I’m living in a little room in a country over 7000 miles away from home, without my art supplies and too little space for the guitar and a piano. The walls are chalky and I can’t seem to get the tapestry to stay in place. It chokes people in their sleep and is prone to being ripped down by a careless jerk of the arm.
Sometimes I can’t stand being in there. I sit on the floor to read. But it’s weird to think that I have already made memories in that space- I can see myself stumbling over my suitcase to pass out on the bed, trying to be discreet so as not to wake the roomie. Or that time I lay down and rested my eyes whilst he told me stories and was subsequently exiled from the room (polite roommate request). I have confirmed my suspicion that I don’t like sharing rooms.

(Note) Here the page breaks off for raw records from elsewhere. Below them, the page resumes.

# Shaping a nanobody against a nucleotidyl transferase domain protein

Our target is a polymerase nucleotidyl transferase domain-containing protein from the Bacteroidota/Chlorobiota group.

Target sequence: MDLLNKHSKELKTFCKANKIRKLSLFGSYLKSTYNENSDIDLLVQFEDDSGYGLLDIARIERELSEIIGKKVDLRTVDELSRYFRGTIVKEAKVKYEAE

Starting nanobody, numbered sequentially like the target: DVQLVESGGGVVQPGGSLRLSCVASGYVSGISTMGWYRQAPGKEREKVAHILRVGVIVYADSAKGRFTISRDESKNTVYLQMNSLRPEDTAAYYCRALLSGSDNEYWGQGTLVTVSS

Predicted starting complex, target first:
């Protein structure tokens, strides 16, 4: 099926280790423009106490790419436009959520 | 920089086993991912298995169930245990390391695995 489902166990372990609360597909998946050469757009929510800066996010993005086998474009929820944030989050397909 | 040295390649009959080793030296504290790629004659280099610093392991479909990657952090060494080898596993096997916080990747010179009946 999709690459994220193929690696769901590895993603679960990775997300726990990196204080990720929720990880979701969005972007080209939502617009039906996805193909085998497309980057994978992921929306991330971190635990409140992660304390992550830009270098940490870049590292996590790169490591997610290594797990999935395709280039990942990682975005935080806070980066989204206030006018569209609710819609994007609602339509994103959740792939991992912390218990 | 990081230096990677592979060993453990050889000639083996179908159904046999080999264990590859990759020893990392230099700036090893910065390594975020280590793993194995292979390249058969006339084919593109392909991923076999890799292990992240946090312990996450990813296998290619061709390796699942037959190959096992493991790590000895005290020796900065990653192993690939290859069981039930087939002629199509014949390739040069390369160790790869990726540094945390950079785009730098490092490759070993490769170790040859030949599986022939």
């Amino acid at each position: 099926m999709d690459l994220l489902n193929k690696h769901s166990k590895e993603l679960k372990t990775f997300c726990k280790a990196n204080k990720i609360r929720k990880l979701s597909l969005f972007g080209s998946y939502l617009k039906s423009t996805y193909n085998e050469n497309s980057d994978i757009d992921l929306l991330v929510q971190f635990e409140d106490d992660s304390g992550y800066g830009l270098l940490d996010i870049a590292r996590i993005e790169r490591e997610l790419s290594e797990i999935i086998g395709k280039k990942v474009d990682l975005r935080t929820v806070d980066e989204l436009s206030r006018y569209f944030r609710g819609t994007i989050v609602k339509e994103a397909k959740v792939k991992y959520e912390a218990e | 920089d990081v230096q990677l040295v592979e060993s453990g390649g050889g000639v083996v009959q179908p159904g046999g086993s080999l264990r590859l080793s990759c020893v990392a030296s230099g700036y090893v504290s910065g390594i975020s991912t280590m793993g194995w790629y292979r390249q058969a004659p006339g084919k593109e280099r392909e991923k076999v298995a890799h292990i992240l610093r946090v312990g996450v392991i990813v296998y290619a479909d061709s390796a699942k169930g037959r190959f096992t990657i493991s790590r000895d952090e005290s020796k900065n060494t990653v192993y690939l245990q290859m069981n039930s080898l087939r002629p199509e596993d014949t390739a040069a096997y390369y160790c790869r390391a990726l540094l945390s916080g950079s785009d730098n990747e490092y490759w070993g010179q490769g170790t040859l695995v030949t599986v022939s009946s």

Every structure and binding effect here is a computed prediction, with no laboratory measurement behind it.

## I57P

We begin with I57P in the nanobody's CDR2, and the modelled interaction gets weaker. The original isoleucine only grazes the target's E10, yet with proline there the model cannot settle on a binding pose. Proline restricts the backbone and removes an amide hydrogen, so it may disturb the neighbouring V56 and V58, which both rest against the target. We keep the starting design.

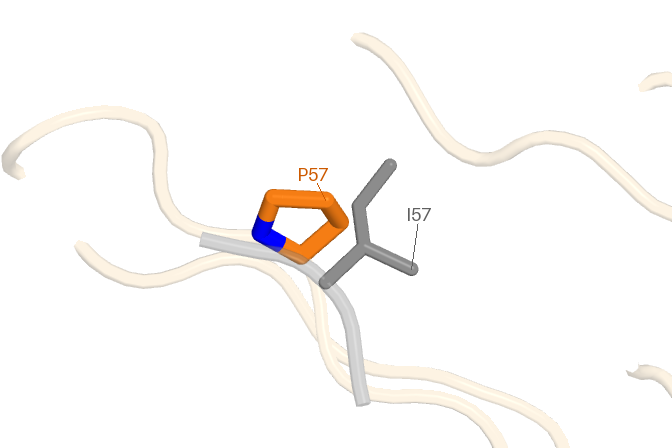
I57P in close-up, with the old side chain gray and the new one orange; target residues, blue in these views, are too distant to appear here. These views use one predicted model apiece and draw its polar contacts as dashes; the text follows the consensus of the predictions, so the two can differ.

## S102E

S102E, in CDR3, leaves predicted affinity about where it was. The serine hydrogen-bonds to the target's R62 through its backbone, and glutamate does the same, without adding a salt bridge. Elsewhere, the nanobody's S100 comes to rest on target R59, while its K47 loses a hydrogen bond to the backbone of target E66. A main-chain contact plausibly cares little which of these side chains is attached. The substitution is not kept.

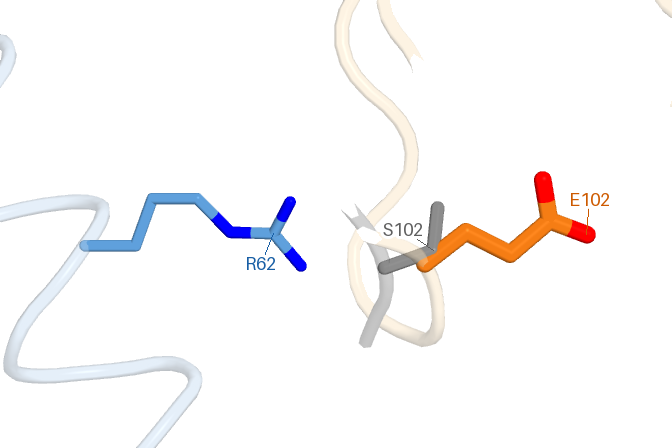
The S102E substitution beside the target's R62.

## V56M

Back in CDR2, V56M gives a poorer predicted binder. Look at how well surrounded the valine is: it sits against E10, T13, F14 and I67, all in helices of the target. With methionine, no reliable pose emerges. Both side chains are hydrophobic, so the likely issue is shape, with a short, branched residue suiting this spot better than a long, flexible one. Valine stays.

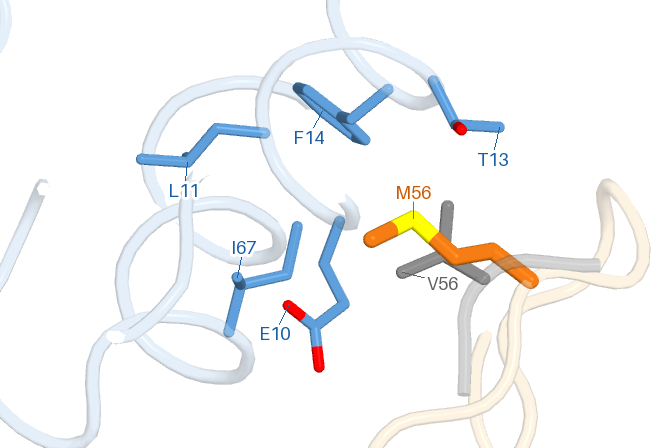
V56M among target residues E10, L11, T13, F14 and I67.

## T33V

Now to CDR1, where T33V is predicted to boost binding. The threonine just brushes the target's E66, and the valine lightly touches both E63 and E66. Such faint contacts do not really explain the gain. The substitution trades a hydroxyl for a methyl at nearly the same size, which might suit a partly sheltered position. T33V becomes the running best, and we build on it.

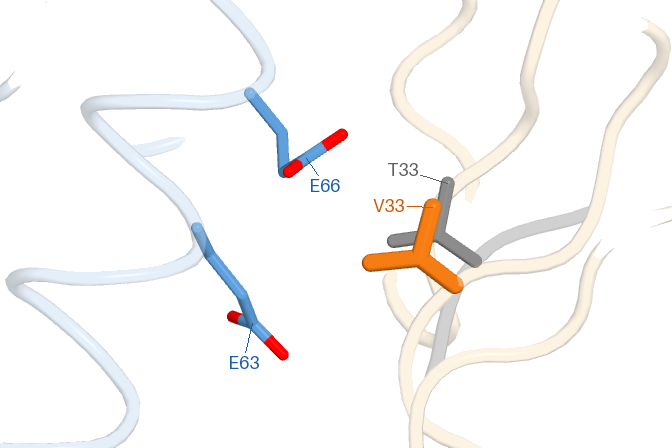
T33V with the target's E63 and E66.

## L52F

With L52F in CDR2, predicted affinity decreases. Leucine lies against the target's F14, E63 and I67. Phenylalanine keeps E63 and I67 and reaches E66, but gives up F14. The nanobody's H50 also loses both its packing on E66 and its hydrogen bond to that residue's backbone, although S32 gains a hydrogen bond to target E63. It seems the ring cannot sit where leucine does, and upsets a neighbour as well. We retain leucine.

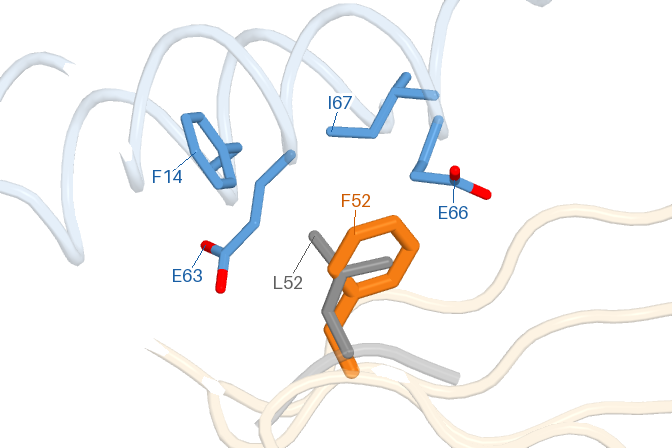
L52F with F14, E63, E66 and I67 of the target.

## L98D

Being back in Hong Kong for Christmas, it’s tempting to feel like this is where nothing has changed, where our new lives are on hold. We’ve all had multiple New Beginnings but here is the place where we go back. I can ring my friends with the certainty that they will pick up with their Hong Kong numbers and be able to jump on my sister if I should feel like it. Even though I’m sat by the dining table where I’ve sat a thousand times and the sun is falling on the cashews and the plants lined by the windows in that way that makes me think this could be any other Wednesday, I am so far removed from where I was even six months ago. Pre-university and post-graduation was a rounded event in itself; a small year. And my heart drops to think that I will be turning nineteen soon. Too soon.
I have been displaced and renewed, forced to care about some things and ignore others- I don’t have time to separate my laundry and read every passage assigned. I have learned to make sacrifices because there aren’t enough hours in the day to live a balanced life. I have learned to be more forgiving towards myself, to give myself time, to let myself be challenged. My best is enough.